Given entries START
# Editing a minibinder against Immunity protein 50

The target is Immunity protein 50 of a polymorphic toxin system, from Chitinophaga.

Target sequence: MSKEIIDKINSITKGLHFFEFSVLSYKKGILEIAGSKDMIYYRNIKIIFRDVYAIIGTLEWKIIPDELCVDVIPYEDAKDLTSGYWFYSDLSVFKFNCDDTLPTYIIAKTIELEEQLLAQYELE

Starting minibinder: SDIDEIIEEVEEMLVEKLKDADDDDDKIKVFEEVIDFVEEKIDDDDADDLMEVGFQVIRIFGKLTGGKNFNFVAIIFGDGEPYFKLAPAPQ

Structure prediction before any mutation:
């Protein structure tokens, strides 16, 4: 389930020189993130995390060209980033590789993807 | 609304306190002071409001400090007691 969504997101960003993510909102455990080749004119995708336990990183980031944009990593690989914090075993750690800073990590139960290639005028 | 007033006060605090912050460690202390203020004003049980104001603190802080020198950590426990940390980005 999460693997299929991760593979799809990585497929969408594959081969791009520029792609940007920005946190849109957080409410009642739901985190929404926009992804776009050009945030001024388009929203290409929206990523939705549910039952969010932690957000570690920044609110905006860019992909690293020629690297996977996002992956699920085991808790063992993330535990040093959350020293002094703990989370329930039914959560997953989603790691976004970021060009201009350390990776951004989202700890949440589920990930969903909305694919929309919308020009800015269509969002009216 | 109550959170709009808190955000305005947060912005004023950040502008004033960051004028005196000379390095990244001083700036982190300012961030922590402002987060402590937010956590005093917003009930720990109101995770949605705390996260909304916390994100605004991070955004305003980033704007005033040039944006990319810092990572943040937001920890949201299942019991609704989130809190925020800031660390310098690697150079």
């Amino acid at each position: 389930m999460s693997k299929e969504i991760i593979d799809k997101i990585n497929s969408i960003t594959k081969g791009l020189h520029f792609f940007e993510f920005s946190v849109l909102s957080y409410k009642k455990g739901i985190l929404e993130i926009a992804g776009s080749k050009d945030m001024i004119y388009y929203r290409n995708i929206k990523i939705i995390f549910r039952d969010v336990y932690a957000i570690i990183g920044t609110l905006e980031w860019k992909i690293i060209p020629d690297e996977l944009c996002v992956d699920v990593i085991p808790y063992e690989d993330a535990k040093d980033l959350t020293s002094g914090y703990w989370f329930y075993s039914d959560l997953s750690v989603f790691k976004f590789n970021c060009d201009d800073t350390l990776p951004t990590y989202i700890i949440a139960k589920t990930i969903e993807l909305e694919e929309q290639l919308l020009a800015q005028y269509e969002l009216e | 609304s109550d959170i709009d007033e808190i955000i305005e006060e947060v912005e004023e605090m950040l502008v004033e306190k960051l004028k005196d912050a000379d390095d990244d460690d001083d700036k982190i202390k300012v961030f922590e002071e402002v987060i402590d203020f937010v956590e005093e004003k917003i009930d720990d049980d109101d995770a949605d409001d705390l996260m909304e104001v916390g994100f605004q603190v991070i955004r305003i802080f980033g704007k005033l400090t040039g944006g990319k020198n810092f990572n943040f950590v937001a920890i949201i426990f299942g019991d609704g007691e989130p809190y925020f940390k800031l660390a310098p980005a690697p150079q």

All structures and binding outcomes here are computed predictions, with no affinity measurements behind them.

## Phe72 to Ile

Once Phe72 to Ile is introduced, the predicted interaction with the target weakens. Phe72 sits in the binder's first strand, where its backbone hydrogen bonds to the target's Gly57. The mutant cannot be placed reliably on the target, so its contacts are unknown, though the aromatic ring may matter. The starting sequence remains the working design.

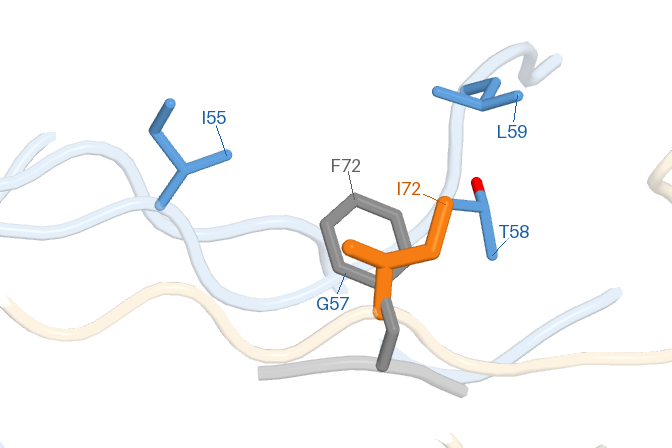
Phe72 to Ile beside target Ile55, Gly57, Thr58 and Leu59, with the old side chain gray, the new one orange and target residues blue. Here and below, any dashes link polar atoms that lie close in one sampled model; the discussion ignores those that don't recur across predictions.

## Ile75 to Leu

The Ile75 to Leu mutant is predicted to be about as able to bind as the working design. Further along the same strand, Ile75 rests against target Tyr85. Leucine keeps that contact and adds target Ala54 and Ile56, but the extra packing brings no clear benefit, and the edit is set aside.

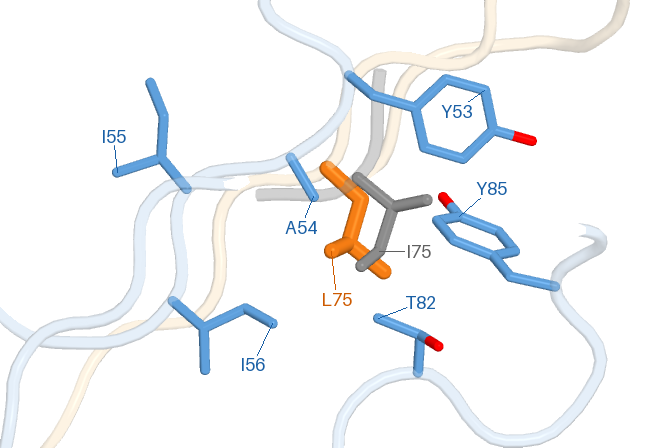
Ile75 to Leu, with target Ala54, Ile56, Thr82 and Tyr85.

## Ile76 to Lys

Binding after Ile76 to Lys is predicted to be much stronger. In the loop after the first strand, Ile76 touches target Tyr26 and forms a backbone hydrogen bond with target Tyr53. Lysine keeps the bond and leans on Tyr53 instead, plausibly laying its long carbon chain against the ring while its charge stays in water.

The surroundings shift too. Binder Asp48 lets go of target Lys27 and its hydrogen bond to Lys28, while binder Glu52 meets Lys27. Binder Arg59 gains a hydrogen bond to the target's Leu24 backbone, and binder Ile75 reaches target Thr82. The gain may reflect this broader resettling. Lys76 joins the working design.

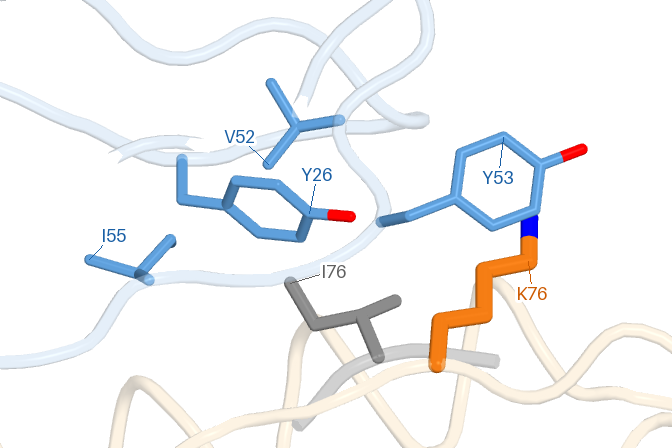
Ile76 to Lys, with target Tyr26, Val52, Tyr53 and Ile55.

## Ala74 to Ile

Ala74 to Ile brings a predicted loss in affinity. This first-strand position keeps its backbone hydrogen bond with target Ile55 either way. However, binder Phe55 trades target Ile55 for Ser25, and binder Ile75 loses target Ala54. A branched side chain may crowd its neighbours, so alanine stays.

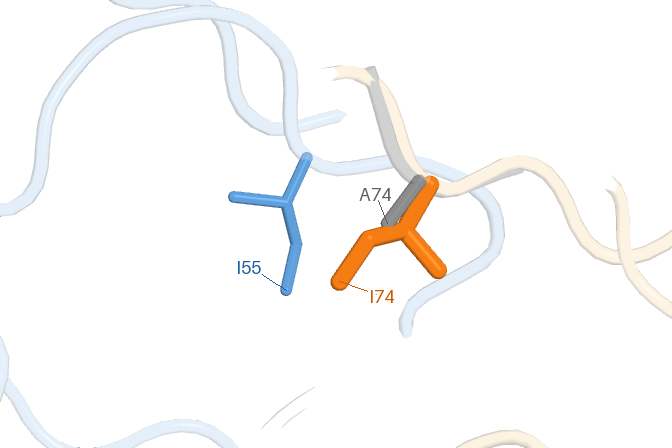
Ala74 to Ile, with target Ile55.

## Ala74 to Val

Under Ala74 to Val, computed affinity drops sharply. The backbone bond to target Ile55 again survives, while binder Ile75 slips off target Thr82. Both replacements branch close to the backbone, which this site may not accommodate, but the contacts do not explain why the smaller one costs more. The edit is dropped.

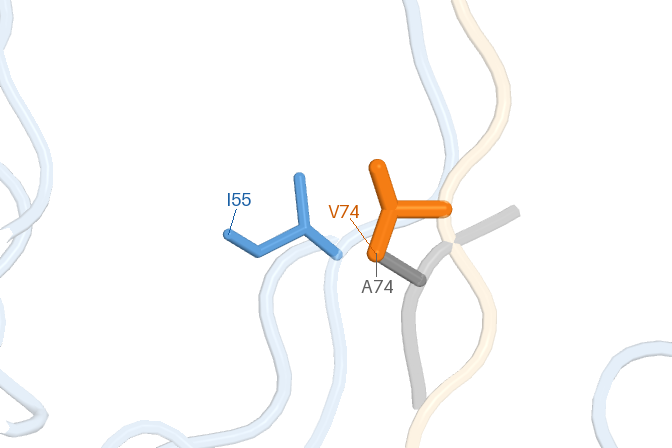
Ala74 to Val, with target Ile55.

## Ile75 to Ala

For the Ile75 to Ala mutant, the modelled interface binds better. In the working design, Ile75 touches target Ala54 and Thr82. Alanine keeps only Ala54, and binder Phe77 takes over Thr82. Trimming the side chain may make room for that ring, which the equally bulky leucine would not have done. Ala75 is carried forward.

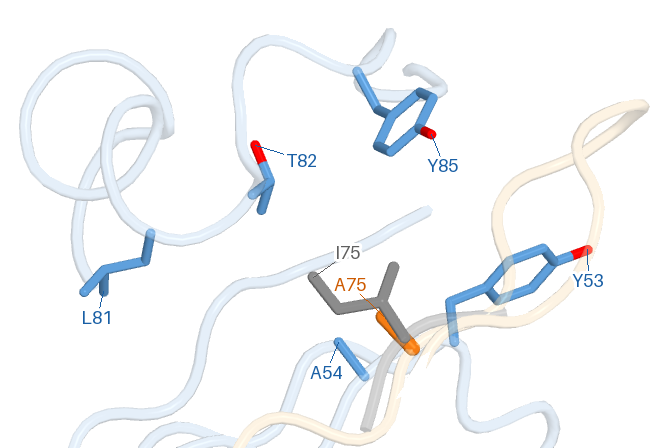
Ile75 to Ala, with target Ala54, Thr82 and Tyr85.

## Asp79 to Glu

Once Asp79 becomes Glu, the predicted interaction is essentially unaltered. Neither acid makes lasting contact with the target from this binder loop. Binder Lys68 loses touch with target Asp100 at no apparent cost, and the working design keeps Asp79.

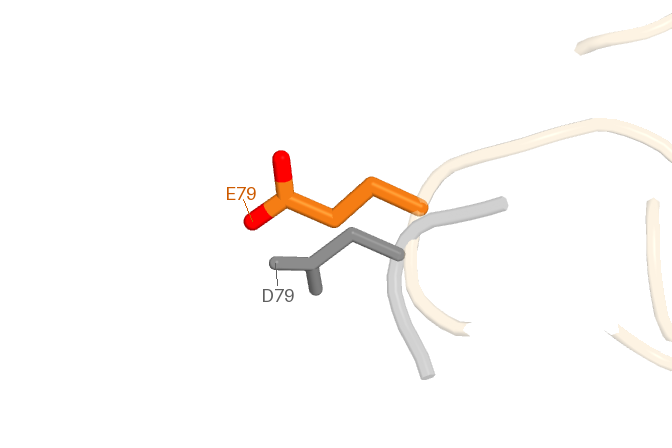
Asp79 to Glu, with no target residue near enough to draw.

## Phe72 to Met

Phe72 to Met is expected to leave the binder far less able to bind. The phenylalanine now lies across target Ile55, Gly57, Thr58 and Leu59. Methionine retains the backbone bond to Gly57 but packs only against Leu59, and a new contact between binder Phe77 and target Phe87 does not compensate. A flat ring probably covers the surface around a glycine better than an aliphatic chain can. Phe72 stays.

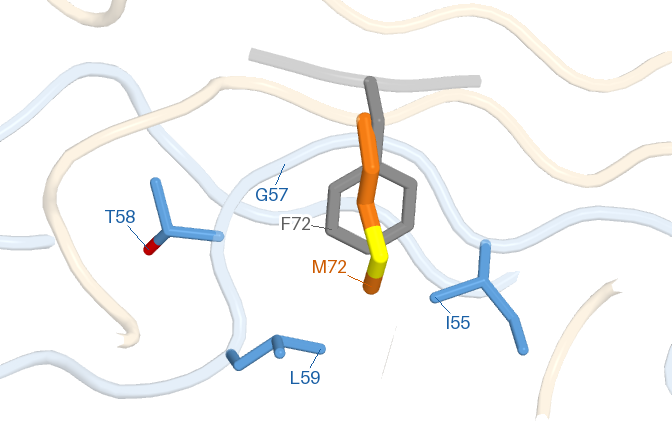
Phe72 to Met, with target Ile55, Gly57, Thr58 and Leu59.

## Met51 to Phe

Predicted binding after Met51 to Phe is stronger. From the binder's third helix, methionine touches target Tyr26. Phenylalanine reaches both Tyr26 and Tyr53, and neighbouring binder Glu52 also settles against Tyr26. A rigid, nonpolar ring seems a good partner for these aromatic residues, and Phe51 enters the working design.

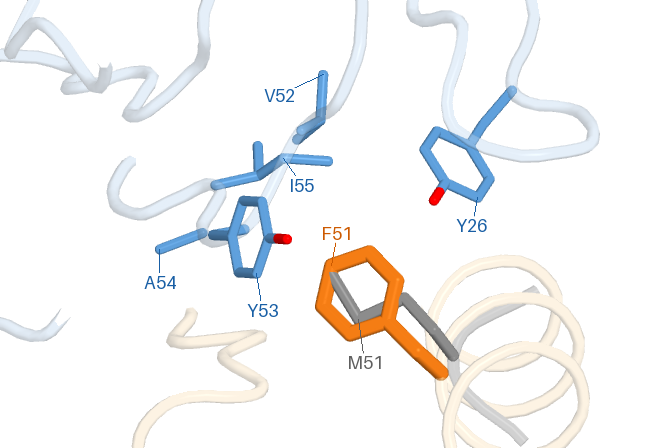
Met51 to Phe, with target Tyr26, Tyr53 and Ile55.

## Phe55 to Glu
Given entries END
### Work item
The word "minibinder": say how many lines of the records hold it, and give nothing but the number.

### Answer box
2